Une nouvelle traduction du premier roman de Pasolini Ragazzi di vita (1955) vient de paraître aux éditions Buchet Chastel, sous le titre Les Ragazzi. Je reprends à cette occasion l'incipit de l'ouvrage dans la version originale italienne, puis dans l'ancienne traduction de Claude Henry, parue en 1958, et enfin dans la toute nouvelle version proposée par Jean-Paul Manganaro. On remarquera que la première cherchait de façon beaucoup trop systématique à donner un équivalent du romanesco (la langue des quartiers populaires de Rome), très présent dans l'ouvrage, en ayant recours à des tournures familières ou argotiques. Claude Henry traduisait aussi systématiquement les surnoms des personnages : Riccetto devenait le Frisé, Caciotta Fromegi, Capellonne Chapeau-Pointu ou er Picchio le Coucou... Tous ces parti-pris, certes défendables, donnent malheureusement aujourd'hui au texte un aspect très daté, et l'on a souvent l'impression de lire un livre de Carco, de Simonin ou de Boudard plutôt qu'un ouvrage de Pasolini.

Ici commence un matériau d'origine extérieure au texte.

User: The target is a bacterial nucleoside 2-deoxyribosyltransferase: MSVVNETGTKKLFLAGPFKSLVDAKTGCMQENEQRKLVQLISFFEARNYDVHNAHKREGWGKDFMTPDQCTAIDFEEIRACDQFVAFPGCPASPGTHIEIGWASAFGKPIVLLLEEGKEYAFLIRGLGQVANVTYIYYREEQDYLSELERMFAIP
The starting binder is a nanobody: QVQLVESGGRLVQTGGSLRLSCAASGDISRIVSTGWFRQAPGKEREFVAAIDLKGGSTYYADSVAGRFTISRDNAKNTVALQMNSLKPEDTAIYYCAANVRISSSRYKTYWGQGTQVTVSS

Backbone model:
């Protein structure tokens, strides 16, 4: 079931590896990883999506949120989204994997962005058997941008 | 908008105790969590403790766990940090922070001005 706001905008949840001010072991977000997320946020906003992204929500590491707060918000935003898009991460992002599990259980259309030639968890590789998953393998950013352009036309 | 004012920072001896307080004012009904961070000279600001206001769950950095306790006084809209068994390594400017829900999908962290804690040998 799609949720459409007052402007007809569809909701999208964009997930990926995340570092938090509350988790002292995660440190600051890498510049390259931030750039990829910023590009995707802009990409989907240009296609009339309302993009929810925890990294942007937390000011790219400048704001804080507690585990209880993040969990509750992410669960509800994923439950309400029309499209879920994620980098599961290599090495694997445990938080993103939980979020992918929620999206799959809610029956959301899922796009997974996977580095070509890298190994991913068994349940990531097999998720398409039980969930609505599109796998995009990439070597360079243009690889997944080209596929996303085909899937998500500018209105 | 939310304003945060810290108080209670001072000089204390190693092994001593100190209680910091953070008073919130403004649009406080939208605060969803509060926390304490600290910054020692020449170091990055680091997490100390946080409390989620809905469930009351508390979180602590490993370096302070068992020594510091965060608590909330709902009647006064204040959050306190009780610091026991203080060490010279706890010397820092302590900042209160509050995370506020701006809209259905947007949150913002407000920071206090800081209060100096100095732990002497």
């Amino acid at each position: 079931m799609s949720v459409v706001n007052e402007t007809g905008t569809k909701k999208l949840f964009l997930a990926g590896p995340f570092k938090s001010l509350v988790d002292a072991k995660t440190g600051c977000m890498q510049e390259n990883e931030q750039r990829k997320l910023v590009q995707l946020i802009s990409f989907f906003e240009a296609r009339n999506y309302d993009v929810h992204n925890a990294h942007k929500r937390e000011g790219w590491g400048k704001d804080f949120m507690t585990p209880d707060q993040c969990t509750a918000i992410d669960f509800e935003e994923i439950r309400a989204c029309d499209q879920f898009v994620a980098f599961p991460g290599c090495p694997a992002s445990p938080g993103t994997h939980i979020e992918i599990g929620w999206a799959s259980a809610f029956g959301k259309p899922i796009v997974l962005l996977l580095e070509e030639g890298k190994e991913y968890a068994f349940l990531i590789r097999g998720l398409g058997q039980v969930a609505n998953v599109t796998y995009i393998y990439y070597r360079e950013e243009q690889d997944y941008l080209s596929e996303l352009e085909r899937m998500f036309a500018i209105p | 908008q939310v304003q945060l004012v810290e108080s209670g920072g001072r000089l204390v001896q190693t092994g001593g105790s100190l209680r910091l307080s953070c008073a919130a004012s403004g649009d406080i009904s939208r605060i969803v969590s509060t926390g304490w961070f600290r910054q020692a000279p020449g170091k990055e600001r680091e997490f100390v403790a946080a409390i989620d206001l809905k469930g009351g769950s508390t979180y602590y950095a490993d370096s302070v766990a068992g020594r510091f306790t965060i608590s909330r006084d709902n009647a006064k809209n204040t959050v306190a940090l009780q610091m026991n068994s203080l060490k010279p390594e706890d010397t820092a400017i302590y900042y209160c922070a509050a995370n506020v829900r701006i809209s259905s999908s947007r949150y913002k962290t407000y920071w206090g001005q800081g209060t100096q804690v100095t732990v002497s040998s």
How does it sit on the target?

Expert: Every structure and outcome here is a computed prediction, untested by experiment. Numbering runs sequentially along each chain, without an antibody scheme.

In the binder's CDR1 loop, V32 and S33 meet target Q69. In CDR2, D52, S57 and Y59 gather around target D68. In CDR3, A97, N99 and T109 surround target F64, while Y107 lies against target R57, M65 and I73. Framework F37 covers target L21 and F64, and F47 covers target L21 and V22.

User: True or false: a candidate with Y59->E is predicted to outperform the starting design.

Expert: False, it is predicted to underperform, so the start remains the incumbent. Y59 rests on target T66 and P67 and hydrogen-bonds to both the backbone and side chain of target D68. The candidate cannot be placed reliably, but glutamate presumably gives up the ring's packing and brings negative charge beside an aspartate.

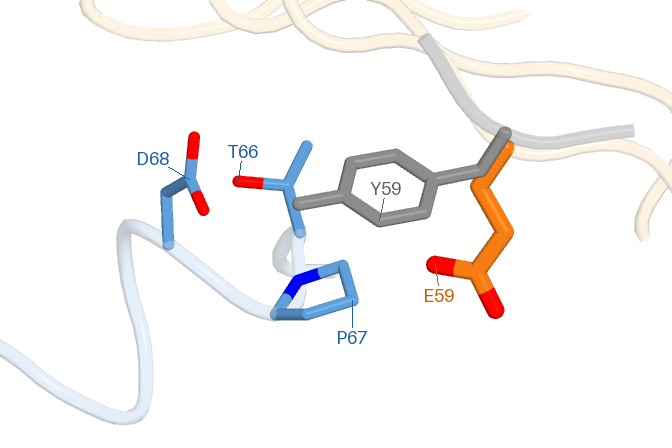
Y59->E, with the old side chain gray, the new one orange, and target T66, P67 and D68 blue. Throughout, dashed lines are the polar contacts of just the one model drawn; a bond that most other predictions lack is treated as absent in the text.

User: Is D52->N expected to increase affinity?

Si l'on regarde de près le texte italien, on se rend compte que Pasolini utilise surtout le romanesco dans les dialogues, alors que le récit est écrit dans un italien courant, même si l'on peut y rencontrer par moments des tournures dialectales. Une nouvelle traduction était donc tout à fait nécessaire pour retrouver une approche moins biaisée de l'écriture de Pasolini et la saveur de cette langue si évocatrice. En ce sens, le travail de Jean-Paul Manganaro doit être salué et il permet enfin au lecteur français de lire ce très beau livre de Pasolini dans une version beaucoup plus fidèle et beaucoup plus proche de l'original italien. Je me suis amusé à traduire à mon tour cet incipit et on trouvera à la fin de ce billet ma version personnelle de ce texte.
1- Il ferrobedò
Era una caldissima giornata di luglio. Il Riccetto che doveva farsi la prima comunione e la cresima, s’era alzato già alle cinque ; ma mentre scendeva giú per via Donna Olimpia coi calzoni lunghi grigi e la camicetta bianca, piuttosto che un comunicando o un soldato di Gesú pareva un pischello quando se ne va acchittato pei lungoteveri a rimorchiare. Con una compagnia di maschi uguali a lui, tutti vestiti di bianco, scese giú alla chiesa della Divina Provvidenza, dove alle nove Don Pizzuto gli fece la comunione e alle undici il Vescovo lo cresimò. Il Riccetto però aveva una gran prescia di tagliare : da Monteverde giú alla stazione di Trastevere non si sentiva che un solo continuo rumore di macchine. Si sentivano i clacson e i motori che sprangavano su per le salite e le curve, empiendo la periferia già bruciata dal sole della prima mattina con un rombo assordante. Appena finito il sermoncino del Vescovo, Don Pizzuto e due tre chierici giovani portarono i ragazzi nel cortile del ricreatorio per fare le fotografie : il Vescovo camminava fra loro benedicendo i familiari dei ragazzi che s’inginocchiavano al suo passaggio. Il Riccetto si sentiva rodere, lí in mezzo, e si decise a piantare tutti : uscí per la chiesa vuota, ma sulla porta incontrò il compare che gli disse :
— Aòh, addò vai ?
— A casa vado, fece il Riccetto, tengo fame.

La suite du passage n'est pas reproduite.